▼

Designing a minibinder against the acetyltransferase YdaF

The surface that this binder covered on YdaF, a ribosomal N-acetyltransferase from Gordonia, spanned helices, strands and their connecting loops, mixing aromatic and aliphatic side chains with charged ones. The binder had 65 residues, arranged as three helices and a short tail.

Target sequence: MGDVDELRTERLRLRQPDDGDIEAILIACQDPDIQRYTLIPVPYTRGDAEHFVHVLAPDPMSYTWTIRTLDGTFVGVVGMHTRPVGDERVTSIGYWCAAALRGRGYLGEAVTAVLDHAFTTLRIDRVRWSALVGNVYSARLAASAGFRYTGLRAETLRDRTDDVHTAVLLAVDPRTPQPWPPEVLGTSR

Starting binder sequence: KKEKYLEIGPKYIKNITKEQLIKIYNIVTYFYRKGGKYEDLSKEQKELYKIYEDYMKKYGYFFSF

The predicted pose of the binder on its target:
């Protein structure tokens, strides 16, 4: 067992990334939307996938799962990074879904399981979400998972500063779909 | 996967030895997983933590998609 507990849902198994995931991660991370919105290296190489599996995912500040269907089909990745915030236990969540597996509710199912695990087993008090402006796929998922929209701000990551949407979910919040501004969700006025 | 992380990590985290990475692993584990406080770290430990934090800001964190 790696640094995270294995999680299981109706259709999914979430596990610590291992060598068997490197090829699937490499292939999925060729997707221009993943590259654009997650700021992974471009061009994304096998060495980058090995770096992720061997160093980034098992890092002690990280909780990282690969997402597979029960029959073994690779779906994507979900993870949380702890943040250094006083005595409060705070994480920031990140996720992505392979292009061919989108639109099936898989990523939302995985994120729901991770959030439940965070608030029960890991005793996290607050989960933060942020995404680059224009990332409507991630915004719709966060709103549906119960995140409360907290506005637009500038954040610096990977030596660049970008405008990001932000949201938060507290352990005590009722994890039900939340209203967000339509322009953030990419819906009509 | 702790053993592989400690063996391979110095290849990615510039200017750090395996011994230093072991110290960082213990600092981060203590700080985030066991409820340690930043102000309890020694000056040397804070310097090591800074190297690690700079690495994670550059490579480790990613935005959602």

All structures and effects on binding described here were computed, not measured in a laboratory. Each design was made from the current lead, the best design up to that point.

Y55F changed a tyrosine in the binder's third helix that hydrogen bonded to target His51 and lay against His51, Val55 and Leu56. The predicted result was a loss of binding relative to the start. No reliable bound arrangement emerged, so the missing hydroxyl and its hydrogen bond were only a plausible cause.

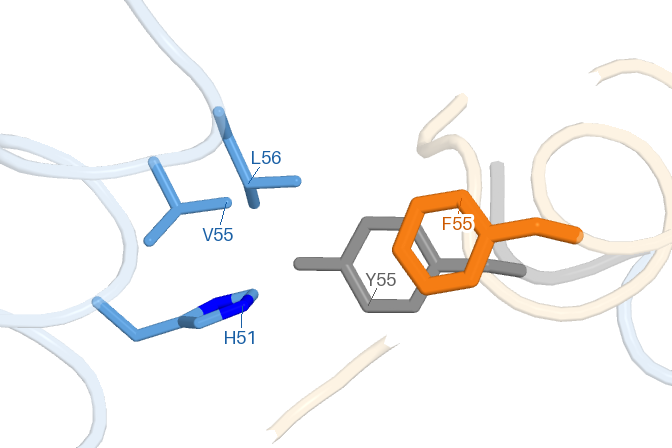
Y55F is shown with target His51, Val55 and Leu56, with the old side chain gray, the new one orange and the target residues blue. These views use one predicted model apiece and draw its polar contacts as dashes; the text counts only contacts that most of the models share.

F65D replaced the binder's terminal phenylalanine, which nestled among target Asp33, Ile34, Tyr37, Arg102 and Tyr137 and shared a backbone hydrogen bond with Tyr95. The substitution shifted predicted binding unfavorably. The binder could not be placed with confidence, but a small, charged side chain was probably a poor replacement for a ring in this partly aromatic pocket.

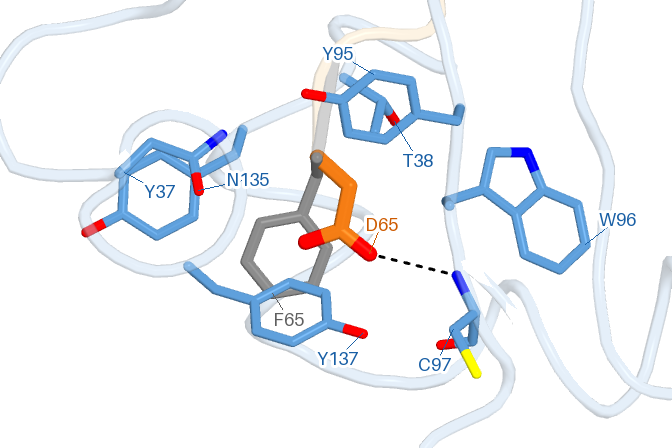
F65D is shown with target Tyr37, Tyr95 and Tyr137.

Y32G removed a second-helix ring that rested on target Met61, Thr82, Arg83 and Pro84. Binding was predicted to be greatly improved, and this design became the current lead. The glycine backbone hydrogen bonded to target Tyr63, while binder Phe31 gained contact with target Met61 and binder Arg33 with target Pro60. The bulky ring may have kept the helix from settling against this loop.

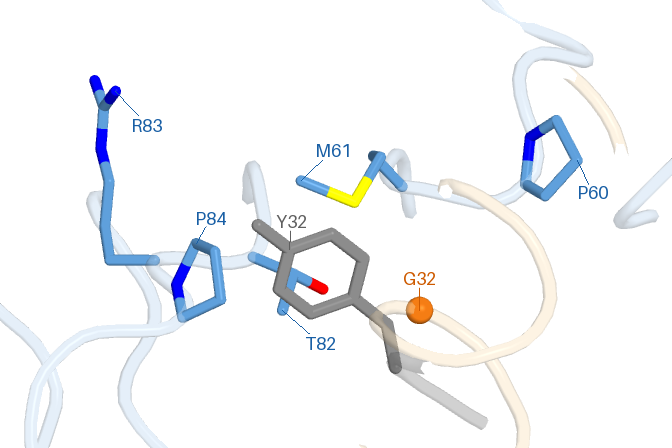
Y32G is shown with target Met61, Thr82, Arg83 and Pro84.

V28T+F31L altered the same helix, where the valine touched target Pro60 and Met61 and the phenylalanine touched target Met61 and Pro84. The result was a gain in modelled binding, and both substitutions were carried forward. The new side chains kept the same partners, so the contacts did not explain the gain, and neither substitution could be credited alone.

▲

Task brief: Set down all of the entries exactly as they appear, but keep the images out.

Response to the task:
Designing a minibinder against the acetyltransferase YdaF

The surface that this binder covered on YdaF, a ribosomal N-acetyltransferase from Gordonia, spanned helices, strands and their connecting loops, mixing aromatic and aliphatic side chains with charged ones. The binder had 65 residues, arranged as three helices and a short tail.

Target sequence: MGDVDELRTERLRLRQPDDGDIEAILIACQDPDIQRYTLIPVPYTRGDAEHFVHVLAPDPMSYTWTIRTLDGTFVGVVGMHTRPVGDERVTSIGYWCAAALRGRGYLGEAVTAVLDHAFTTLRIDRVRWSALVGNVYSARLAASAGFRYTGLRAETLRDRTDDVHTAVLLAVDPRTPQPWPPEVLGTSR

Starting binder sequence: KKEKYLEIGPKYIKNITKEQLIKIYNIVTYFYRKGGKYEDLSKEQKELYKIYEDYMKKYGYFFSF

The predicted pose of the binder on its target:
């Protein structure tokens, strides 16, 4: 067992990334939307996938799962990074879904399981979400998972500063779909 | 996967030895997983933590998609 507990849902198994995931991660991370919105290296190489599996995912500040269907089909990745915030236990969540597996509710199912695990087993008090402006796929998922929209701000990551949407979910919040501004969700006025 | 992380990590985290990475692993584990406080770290430990934090800001964190 790696640094995270294995999680299981109706259709999914979430596990610590291992060598068997490197090829699937490499292939999925060729997707221009993943590259654009997650700021992974471009061009994304096998060495980058090995770096992720061997160093980034098992890092002690990280909780990282690969997402597979029960029959073994690779779906994507979900993870949380702890943040250094006083005595409060705070994480920031990140996720992505392979292009061919989108639109099936898989990523939302995985994120729901991770959030439940965070608030029960890991005793996290607050989960933060942020995404680059224009990332409507991630915004719709966060709103549906119960995140409360907290506005637009500038954040610096990977030596660049970008405008990001932000949201938060507290352990005590009722994890039900939340209203967000339509322009953030990419819906009509 | 702790053993592989400690063996391979110095290849990615510039200017750090395996011994230093072991110290960082213990600092981060203590700080985030066991409820340690930043102000309890020694000056040397804070310097090591800074190297690690700079690495994670550059490579480790990613935005959602």

All structures and effects on binding described here were computed, not measured in a laboratory. Each design was made from the current lead, the best design up to that point.

Y55F changed a tyrosine in the binder's third helix that hydrogen bonded to target His51 and lay against His51, Val55 and Leu56. The predicted result was a loss of binding relative to the start. No reliable bound arrangement emerged, so the missing hydroxyl and its hydrogen bond were only a plausible cause.

Y55F is shown with target His51, Val55 and Leu56, with the old side chain gray, the new one orange and the target residues blue. These views use one predicted model apiece and draw its polar contacts as dashes; the text counts only contacts that most of the models share.

F65D replaced the binder's terminal phenylalanine, which nestled among target Asp33, Ile34, Tyr37, Arg102 and Tyr137 and shared a backbone hydrogen bond with Tyr95. The substitution shifted predicted binding unfavorably. The binder could not be placed with confidence, but a small, charged side chain was probably a poor replacement for a ring in this partly aromatic pocket.

F65D is shown with target Tyr37, Tyr95 and Tyr137.

Y32G removed a second-helix ring that rested on target Met61, Thr82, Arg83 and Pro84. Binding was predicted to be greatly improved, and this design became the current lead. The glycine backbone hydrogen bonded to target Tyr63, while binder Phe31 gained contact with target Met61 and binder Arg33 with target Pro60. The bulky ring may have kept the helix from settling against this loop.

Y32G is shown with target Met61, Thr82, Arg83 and Pro84.

V28T+F31L altered the same helix, where the valine touched target Pro60 and Met61 and the phenylalanine touched target Met61 and Pro84. The result was a gain in modelled binding, and both substitutions were carried forward. The new side chains kept the same partners, so the contacts did not explain the gain, and neither substitution could be credited alone.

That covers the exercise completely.